- Available data
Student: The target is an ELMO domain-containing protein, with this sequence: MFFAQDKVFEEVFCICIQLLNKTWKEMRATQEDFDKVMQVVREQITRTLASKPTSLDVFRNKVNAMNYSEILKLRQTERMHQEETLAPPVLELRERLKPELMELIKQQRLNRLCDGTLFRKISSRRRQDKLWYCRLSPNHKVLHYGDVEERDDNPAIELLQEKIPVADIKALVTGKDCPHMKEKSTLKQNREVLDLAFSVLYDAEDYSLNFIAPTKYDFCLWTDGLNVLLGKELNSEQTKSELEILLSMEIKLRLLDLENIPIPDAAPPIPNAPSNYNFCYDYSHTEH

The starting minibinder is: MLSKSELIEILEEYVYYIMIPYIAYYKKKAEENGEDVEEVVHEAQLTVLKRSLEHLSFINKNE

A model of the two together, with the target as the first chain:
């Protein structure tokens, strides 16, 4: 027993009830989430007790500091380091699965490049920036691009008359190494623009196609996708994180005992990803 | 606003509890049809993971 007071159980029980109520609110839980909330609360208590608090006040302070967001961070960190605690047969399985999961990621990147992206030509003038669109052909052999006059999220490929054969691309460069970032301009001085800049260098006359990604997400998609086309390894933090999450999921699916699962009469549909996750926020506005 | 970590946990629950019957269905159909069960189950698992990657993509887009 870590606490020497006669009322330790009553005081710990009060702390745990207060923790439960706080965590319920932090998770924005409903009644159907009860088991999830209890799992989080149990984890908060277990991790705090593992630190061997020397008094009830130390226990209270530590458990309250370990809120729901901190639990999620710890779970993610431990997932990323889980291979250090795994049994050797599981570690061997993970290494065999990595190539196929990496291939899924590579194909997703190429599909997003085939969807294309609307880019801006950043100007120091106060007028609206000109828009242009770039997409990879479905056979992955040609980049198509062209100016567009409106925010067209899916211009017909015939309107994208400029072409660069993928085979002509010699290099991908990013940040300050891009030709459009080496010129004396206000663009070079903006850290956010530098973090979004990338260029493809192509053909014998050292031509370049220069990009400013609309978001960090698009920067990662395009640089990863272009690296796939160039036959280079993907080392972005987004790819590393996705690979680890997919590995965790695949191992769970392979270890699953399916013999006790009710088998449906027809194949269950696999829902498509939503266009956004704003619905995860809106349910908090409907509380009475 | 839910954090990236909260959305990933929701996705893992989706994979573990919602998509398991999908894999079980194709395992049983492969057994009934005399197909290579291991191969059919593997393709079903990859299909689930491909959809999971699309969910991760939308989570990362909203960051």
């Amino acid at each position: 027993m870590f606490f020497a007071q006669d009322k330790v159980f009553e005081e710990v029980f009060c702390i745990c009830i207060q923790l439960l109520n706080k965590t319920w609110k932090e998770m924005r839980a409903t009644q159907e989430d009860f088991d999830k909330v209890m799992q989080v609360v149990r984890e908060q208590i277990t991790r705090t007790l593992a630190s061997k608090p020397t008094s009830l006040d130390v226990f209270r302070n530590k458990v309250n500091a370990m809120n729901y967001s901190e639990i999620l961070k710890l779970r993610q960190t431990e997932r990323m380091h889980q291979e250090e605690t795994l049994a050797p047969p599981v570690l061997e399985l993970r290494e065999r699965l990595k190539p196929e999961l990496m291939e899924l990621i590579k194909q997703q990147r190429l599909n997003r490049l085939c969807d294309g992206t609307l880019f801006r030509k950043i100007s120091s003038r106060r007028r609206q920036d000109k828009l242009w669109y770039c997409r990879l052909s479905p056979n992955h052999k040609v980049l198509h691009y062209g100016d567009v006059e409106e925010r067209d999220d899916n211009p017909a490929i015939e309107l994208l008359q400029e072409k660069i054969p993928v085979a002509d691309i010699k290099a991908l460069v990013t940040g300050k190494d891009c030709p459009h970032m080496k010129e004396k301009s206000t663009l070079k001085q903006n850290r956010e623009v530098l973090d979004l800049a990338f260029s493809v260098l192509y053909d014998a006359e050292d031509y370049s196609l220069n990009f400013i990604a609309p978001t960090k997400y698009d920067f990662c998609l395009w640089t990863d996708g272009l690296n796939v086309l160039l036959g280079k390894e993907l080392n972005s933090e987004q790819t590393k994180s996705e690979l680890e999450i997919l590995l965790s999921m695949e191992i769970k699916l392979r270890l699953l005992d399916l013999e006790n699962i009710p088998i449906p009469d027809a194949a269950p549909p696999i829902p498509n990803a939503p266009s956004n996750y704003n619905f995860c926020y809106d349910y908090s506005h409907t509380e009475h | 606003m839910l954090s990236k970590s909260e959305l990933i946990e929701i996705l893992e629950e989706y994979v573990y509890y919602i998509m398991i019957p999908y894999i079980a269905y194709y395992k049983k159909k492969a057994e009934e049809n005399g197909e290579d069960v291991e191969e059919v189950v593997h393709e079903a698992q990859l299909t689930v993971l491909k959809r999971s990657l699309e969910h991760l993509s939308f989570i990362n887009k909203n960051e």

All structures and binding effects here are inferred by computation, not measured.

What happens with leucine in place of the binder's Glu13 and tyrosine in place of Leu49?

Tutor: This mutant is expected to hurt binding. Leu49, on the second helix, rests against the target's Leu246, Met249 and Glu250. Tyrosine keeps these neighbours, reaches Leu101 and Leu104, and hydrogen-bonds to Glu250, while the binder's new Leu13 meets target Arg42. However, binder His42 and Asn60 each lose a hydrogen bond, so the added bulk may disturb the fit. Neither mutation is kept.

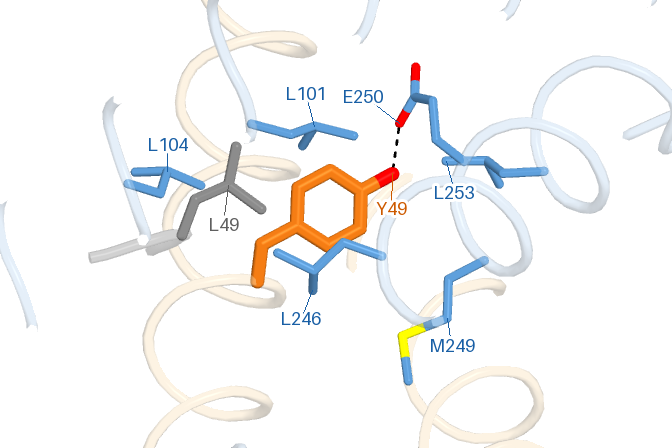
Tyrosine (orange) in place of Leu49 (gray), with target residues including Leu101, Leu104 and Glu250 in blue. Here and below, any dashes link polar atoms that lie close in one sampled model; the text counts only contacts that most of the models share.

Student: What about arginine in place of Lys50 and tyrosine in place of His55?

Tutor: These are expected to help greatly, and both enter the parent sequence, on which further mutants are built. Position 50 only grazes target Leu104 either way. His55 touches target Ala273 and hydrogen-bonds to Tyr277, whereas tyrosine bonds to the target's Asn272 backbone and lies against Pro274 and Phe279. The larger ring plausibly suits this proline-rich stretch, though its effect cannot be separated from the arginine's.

- Requirement
Would you copy out exactly the lines above that start at the one containing "The starting minibinder" and end at the one containing "A model of the", inclusive?

- Result for this task
The starting minibinder is: MLSKSELIEILEEYVYYIMIPYIAYYKKKAEENGEDVEEVVHEAQLTVLKRSLEHLSFINKNE

A model of the two together, with the target as the first chain:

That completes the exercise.